→ **ACTIVITY**:
When you copy the data that follows, reproduce every word exactly and leave out the images.

→ **AVAILABLE DATA**:

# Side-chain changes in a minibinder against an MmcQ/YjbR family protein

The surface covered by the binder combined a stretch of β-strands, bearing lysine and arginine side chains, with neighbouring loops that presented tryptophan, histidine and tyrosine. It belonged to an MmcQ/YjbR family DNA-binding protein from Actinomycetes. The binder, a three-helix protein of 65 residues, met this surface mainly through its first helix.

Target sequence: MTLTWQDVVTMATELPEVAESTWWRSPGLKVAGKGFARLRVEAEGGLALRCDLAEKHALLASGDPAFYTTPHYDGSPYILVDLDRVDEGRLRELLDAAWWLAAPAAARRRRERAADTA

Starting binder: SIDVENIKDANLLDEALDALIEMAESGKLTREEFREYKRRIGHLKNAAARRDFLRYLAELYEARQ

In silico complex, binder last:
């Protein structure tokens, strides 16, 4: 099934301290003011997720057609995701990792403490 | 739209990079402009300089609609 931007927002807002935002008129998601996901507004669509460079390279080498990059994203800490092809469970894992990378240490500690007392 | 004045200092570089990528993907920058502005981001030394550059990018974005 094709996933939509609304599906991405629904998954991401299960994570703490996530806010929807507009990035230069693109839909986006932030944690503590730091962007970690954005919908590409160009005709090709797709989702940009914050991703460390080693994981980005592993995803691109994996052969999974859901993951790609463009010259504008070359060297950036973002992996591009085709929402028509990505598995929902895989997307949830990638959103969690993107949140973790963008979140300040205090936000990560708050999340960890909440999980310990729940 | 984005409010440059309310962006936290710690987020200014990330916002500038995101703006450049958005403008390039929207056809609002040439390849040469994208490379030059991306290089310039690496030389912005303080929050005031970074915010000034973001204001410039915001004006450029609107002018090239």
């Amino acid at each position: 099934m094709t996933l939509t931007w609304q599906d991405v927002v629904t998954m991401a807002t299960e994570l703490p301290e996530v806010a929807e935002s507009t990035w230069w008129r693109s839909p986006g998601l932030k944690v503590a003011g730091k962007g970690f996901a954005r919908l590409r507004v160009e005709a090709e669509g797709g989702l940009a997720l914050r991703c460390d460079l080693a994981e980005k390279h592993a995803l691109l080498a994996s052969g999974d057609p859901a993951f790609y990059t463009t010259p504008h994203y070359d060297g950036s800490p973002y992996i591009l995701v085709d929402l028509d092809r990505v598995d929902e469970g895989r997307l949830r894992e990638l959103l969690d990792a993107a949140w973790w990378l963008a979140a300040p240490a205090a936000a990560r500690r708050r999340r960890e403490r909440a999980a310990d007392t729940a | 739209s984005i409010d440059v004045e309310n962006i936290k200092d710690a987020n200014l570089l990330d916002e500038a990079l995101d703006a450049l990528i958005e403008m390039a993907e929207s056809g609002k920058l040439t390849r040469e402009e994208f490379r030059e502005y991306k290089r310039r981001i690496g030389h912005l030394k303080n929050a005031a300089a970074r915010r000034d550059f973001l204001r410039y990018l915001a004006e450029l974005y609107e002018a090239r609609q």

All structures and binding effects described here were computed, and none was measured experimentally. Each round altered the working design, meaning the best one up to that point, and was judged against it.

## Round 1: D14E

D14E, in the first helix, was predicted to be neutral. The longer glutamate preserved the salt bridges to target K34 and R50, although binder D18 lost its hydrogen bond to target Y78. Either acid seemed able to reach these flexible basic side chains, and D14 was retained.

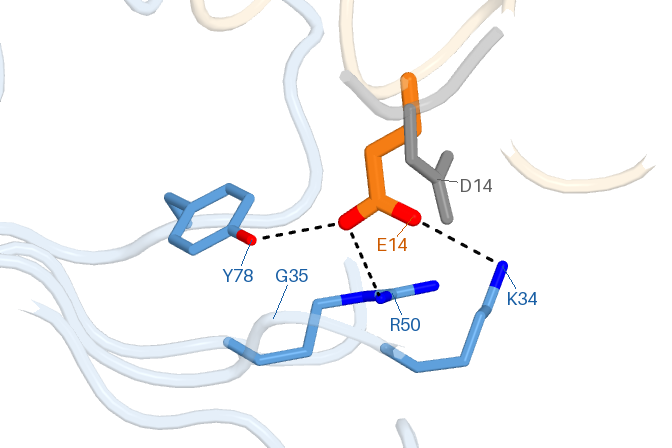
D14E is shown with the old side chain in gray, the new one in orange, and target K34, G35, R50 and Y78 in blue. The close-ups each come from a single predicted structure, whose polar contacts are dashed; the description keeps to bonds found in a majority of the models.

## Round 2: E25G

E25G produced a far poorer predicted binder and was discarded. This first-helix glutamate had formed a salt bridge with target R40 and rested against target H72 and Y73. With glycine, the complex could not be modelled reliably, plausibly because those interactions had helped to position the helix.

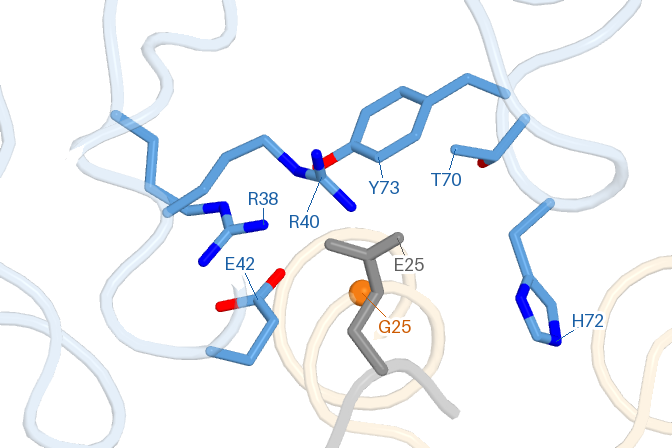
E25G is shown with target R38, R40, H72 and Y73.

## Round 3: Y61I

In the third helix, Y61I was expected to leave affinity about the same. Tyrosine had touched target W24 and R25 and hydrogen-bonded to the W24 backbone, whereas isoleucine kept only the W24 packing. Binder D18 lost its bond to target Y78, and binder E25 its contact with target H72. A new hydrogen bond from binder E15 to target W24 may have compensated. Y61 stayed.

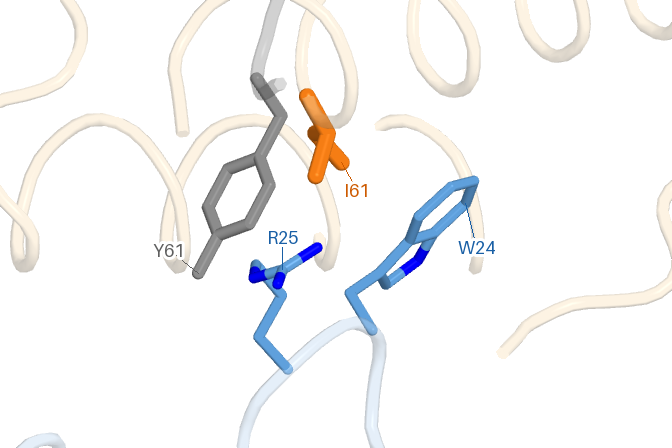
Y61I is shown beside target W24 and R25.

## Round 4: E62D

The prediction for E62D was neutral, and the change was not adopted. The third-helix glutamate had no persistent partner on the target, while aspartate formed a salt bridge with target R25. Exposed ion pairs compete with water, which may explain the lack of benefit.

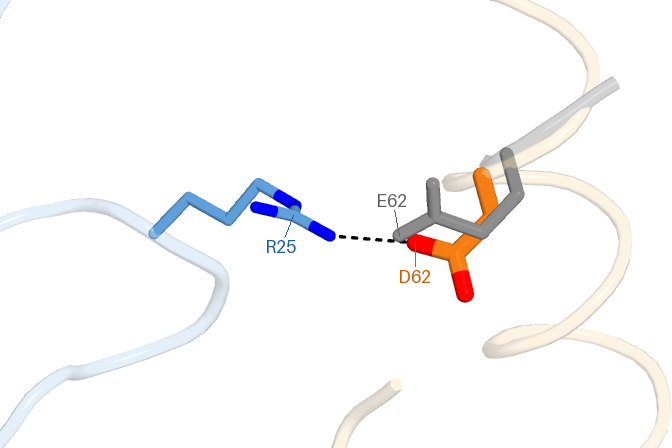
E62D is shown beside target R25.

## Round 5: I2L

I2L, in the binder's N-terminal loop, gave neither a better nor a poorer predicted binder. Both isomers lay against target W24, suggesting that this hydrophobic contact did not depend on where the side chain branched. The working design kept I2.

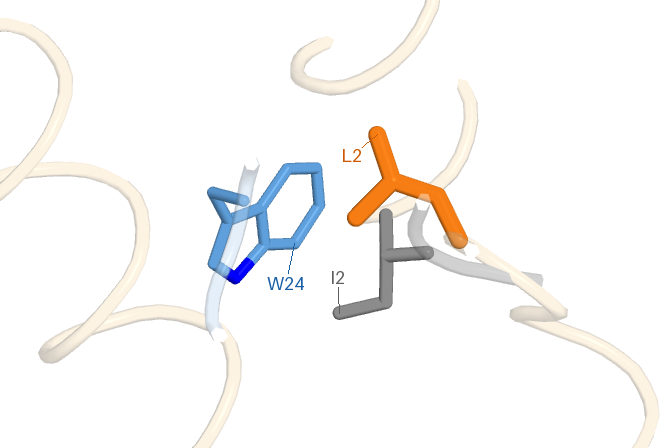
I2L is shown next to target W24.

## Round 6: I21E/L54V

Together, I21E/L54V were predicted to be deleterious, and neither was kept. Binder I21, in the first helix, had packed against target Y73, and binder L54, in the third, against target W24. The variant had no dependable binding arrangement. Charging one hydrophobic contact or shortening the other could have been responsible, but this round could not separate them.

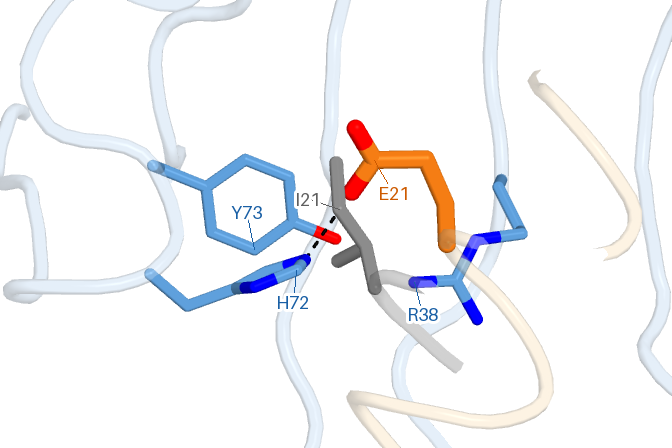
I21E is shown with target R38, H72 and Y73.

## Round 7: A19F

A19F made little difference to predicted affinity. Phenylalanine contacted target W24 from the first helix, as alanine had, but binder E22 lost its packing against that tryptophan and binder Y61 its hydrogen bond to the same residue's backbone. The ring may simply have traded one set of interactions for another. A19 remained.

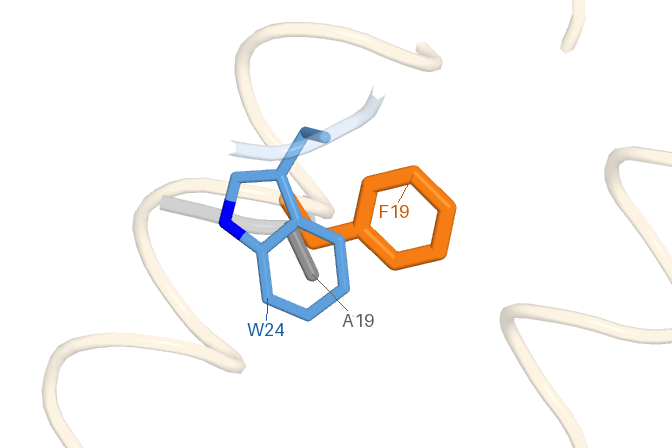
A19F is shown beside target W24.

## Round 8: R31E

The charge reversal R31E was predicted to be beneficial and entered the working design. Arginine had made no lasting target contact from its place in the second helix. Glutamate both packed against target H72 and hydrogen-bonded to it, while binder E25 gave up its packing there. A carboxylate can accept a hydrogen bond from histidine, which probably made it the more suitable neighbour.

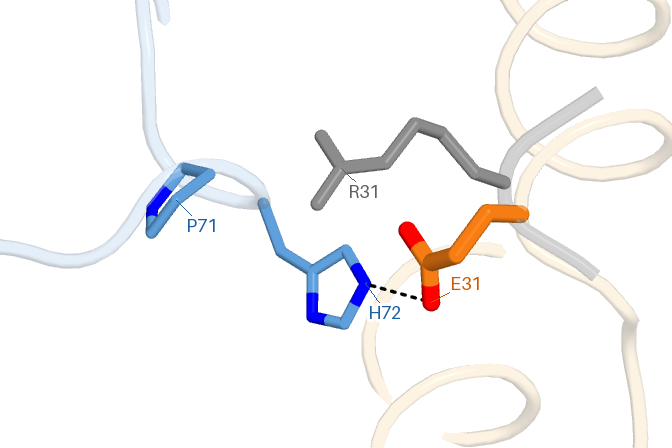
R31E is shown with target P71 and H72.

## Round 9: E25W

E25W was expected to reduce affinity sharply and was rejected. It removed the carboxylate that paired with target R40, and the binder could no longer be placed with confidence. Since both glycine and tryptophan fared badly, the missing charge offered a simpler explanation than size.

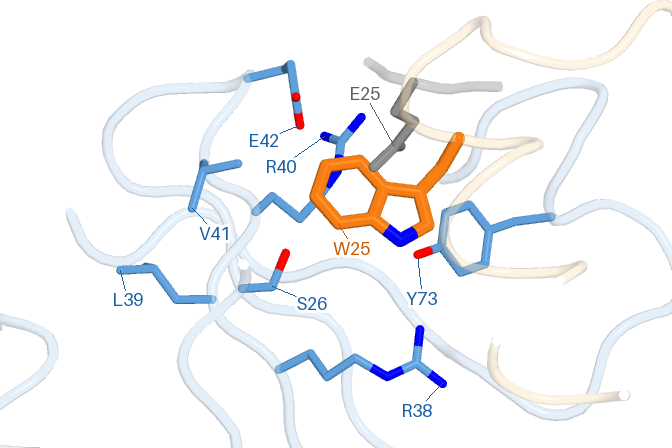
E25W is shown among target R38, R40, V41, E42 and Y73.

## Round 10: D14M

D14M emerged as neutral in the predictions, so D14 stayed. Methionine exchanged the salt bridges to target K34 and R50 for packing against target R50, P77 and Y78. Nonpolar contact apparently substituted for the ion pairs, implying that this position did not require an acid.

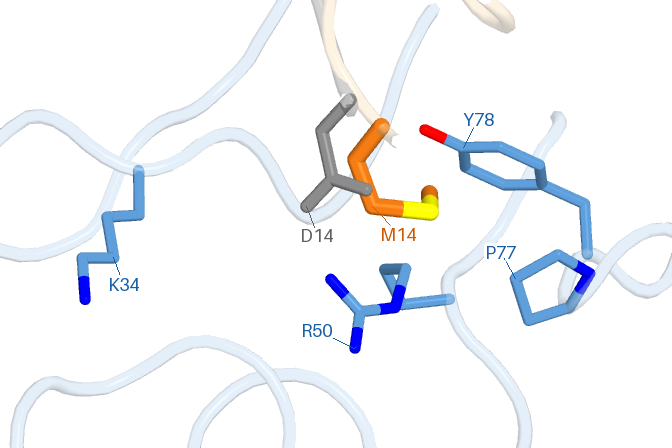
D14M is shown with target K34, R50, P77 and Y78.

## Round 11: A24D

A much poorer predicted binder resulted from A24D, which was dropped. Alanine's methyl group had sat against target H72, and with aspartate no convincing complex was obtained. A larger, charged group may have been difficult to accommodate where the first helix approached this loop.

→ **YOUR SOLUTION**:
# Side-chain changes in a minibinder against an MmcQ/YjbR family protein

The surface covered by the binder combined a stretch of β-strands, bearing lysine and arginine side chains, with neighbouring loops that presented tryptophan, histidine and tyrosine. It belonged to an MmcQ/YjbR family DNA-binding protein from Actinomycetes. The binder, a three-helix protein of 65 residues, met this surface mainly through its first helix.

Target sequence: MTLTWQDVVTMATELPEVAESTWWRSPGLKVAGKGFARLRVEAEGGLALRCDLAEKHALLASGDPAFYTTPHYDGSPYILVDLDRVDEGRLRELLDAAWWLAAPAAARRRRERAADTA

Starting binder: SIDVENIKDANLLDEALDALIEMAESGKLTREEFREYKRRIGHLKNAAARRDFLRYLAELYEARQ

In silico complex, binder last:
């Protein structure tokens, strides 16, 4: 099934301290003011997720057609995701990792403490 | 739209990079402009300089609609 931007927002807002935002008129998601996901507004669509460079390279080498990059994203800490092809469970894992990378240490500690007392 | 004045200092570089990528993907920058502005981001030394550059990018974005 094709996933939509609304599906991405629904998954991401299960994570703490996530806010929807507009990035230069693109839909986006932030944690503590730091962007970690954005919908590409160009005709090709797709989702940009914050991703460390080693994981980005592993995803691109994996052969999974859901993951790609463009010259504008070359060297950036973002992996591009085709929402028509990505598995929902895989997307949830990638959103969690993107949140973790963008979140300040205090936000990560708050999340960890909440999980310990729940 | 984005409010440059309310962006936290710690987020200014990330916002500038995101703006450049958005403008390039929207056809609002040439390849040469994208490379030059991306290089310039690496030389912005303080929050005031970074915010000034973001204001410039915001004006450029609107002018090239």
């Amino acid at each position: 099934m094709t996933l939509t931007w609304q599906d991405v927002v629904t998954m991401a807002t299960e994570l703490p301290e996530v806010a929807e935002s507009t990035w230069w008129r693109s839909p986006g998601l932030k944690v503590a003011g730091k962007g970690f996901a954005r919908l590409r507004v160009e005709a090709e669509g797709g989702l940009a997720l914050r991703c460390d460079l080693a994981e980005k390279h592993a995803l691109l080498a994996s052969g999974d057609p859901a993951f790609y990059t463009t010259p504008h994203y070359d060297g950036s800490p973002y992996i591009l995701v085709d929402l028509d092809r990505v598995d929902e469970g895989r997307l949830r894992e990638l959103l969690d990792a993107a949140w973790w990378l963008a979140a300040p240490a205090a936000a990560r500690r708050r999340r960890e403490r909440a999980a310990d007392t729940a | 739209s984005i409010d440059v004045e309310n962006i936290k200092d710690a987020n200014l570089l990330d916002e500038a990079l995101d703006a450049l990528i958005e403008m390039a993907e929207s056809g609002k920058l040439t390849r040469e402009e994208f490379r030059e502005y991306k290089r310039r981001i690496g030389h912005l030394k303080n929050a005031a300089a970074r915010r000034d550059f973001l204001r410039y990018l915001a004006e450029l974005y609107e002018a090239r609609q």

All structures and binding effects described here were computed, and none was measured experimentally. Each round altered the working design, meaning the best one up to that point, and was judged against it.

## Round 1: D14E

D14E, in the first helix, was predicted to be neutral. The longer glutamate preserved the salt bridges to target K34 and R50, although binder D18 lost its hydrogen bond to target Y78. Either acid seemed able to reach these flexible basic side chains, and D14 was retained.

D14E is shown with the old side chain in gray, the new one in orange, and target K34, G35, R50 and Y78 in blue. The close-ups each come from a single predicted structure, whose polar contacts are dashed; the description keeps to bonds found in a majority of the models.

## Round 2: E25G

E25G produced a far poorer predicted binder and was discarded. This first-helix glutamate had formed a salt bridge with target R40 and rested against target H72 and Y73. With glycine, the complex could not be modelled reliably, plausibly because those interactions had helped to position the helix.

E25G is shown with target R38, R40, H72 and Y73.

## Round 3: Y61I

In the third helix, Y61I was expected to leave affinity about the same. Tyrosine had touched target W24 and R25 and hydrogen-bonded to the W24 backbone, whereas isoleucine kept only the W24 packing. Binder D18 lost its bond to target Y78, and binder E25 its contact with target H72. A new hydrogen bond from binder E15 to target W24 may have compensated. Y61 stayed.

Y61I is shown beside target W24 and R25.

## Round 4: E62D

The prediction for E62D was neutral, and the change was not adopted. The third-helix glutamate had no persistent partner on the target, while aspartate formed a salt bridge with target R25. Exposed ion pairs compete with water, which may explain the lack of benefit.

E62D is shown beside target R25.

## Round 5: I2L

I2L, in the binder's N-terminal loop, gave neither a better nor a poorer predicted binder. Both isomers lay against target W24, suggesting that this hydrophobic contact did not depend on where the side chain branched. The working design kept I2.

I2L is shown next to target W24.

## Round 6: I21E/L54V

Together, I21E/L54V were predicted to be deleterious, and neither was kept. Binder I21, in the first helix, had packed against target Y73, and binder L54, in the third, against target W24. The variant had no dependable binding arrangement. Charging one hydrophobic contact or shortening the other could have been responsible, but this round could not separate them.

I21E is shown with target R38, H72 and Y73.

## Round 7: A19F

A19F made little difference to predicted affinity. Phenylalanine contacted target W24 from the first helix, as alanine had, but binder E22 lost its packing against that tryptophan and binder Y61 its hydrogen bond to the same residue's backbone. The ring may simply have traded one set of interactions for another. A19 remained.

A19F is shown beside target W24.

## Round 8: R31E

The charge reversal R31E was predicted to be beneficial and entered the working design. Arginine had made no lasting target contact from its place in the second helix. Glutamate both packed against target H72 and hydrogen-bonded to it, while binder E25 gave up its packing there. A carboxylate can accept a hydrogen bond from histidine, which probably made it the more suitable neighbour.

R31E is shown with target P71 and H72.

## Round 9: E25W

E25W was expected to reduce affinity sharply and was rejected. It removed the carboxylate that paired with target R40, and the binder could no longer be placed with confidence. Since both glycine and tryptophan fared badly, the missing charge offered a simpler explanation than size.

E25W is shown among target R38, R40, V41, E42 and Y73.

## Round 10: D14M

D14M emerged as neutral in the predictions, so D14 stayed. Methionine exchanged the salt bridges to target K34 and R50 for packing against target R50, P77 and Y78. Nonpolar contact apparently substituted for the ion pairs, implying that this position did not require an acid.

D14M is shown with target K34, R50, P77 and Y78.

## Round 11: A24D

A much poorer predicted binder resulted from A24D, which was dropped. Alanine's methyl group had sat against target H72, and with aspartate no convincing complex was obtained. A larger, charged group may have been difficult to accommodate where the first helix approached this loop.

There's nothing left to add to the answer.